If it be true that the policy of Great Britain in Ireland is incoherent it is partly our fault. If English Governments hesitate so long before showing the iron hand, or only make up their minds to do so when it is too late, it is because they have been looking too much our way, too careful of what we might say, too anxious about our criticisms. They have not all Pitt's power and fine moral assurance; and then the English Radicals, having interfered with other people's business a great deal in the nineteenth century, have nowadays to submit to this counterblast. Their hands are no longer free; they are afraid of upsetting our ill-informed public opinion, and of getting oversea Irishmen on their shoulders ---1,000,000 in Australia, 1,000,000 in Canada, 16,000,000 in the United States---very influential in those young republics whose susceptibilities Old England is so anxious---and rightly so---not to offend. As Wu Ting Fang, the former Chinese ambassador at Washington, used to say, "The only two countries in the world where I should like to live are China and Ireland: they are the only two countries where the Irish do not rule." English Ministers have been obliged to take it into account, and their Irish policy has often been warped by it.

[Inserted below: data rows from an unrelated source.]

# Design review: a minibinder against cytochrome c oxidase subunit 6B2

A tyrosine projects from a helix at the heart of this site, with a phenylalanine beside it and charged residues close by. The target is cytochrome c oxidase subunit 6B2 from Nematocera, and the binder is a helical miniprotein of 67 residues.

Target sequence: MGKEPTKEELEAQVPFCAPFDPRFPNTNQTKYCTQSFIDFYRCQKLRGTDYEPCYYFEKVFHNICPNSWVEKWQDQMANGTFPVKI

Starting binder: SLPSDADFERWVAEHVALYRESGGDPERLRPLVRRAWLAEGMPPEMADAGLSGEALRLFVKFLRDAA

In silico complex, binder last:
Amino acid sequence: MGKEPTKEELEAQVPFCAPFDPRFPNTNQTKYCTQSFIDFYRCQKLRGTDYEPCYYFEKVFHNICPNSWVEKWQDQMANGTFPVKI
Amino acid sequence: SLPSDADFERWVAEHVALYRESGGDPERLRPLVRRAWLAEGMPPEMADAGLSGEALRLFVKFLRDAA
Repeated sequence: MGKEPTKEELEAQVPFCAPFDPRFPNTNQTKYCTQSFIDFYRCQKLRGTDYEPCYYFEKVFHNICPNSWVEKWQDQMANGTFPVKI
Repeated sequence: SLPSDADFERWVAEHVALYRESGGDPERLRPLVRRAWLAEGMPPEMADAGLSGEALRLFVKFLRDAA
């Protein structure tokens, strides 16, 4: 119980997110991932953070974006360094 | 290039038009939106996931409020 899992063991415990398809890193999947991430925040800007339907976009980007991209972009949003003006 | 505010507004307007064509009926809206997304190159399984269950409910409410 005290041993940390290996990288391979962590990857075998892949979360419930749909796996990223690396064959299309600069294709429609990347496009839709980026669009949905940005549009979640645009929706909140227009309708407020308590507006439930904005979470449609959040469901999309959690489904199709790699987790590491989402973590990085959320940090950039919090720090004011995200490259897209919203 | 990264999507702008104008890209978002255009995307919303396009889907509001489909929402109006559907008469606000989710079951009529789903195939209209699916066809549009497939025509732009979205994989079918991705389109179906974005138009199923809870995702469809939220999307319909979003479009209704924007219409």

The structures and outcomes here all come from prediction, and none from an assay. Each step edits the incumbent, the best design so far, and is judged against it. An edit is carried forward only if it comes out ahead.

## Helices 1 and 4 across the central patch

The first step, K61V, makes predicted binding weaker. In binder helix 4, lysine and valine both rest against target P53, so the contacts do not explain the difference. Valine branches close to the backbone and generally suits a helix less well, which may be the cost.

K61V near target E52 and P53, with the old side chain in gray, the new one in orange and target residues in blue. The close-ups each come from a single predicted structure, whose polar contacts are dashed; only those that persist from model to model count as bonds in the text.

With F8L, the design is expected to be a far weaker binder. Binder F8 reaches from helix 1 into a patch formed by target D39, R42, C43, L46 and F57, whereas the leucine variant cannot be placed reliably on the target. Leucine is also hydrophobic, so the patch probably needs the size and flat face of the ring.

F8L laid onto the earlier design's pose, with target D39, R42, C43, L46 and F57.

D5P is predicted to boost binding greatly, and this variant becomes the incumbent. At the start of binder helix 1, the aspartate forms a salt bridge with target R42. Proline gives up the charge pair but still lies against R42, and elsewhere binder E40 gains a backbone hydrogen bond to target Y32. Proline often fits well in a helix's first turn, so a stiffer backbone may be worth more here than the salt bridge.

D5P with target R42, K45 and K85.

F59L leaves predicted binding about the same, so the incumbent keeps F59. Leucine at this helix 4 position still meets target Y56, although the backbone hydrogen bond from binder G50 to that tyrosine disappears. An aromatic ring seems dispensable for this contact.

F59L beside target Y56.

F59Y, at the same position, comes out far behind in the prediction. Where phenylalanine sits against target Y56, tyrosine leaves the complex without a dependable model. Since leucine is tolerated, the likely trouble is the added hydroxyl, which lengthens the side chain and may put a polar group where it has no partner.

Let us then enlighten our public opinion, and do not let us be taken in any more in the future. England will one day have, very unwillingly, to call for her lictors and restore order: Pax Britannica! Do not let us disturb it by encouraging with our pity those fraudulent beggars who do not deserve it.

Perhaps the opportunity will come very soon, if it is decided to hear Ireland's cause at the Peace Conference after the cries of distress of' other small nationalities. We will begin by reminding her of what Casement said to his countrymen: "Irishmen . . . you have fought for Belgium in England's interest, though it was no more to you than the Fiji Islands."

That can be turned round.

On which side of the green table will Erin take her place? Her new motto, translated into good Gaelic by Kuno Meyer, would seem to give us the clew:

"A Dhia saor Eirinn agus Almain! God save Ireland and Germany!"

Which God? William the Second's old God? Much good may he do them. Let those cronies disentangle their intrigue, and do not let us undertake the job. The Irish reserve their right to fight for their national ideal. But an ideal which includes an alliance with Germany and remains deaf to all the great altruisms of our cause does not seem to us greatly to be recommended.

That chatterbox Meyer, in a speech at Cologne, last April, promised Germany's gratitude to Ireland for her hostility to England during the war, thus immobilizing an army, partly in Ireland, partly in England, in view of Irish risings. The German professor spoke the truth, and we have neither to rejoice over the matter nor to thank Ireland: she tried to stab us in the back---John Redmond's words---and it would be intolerable if she were to profit thereby.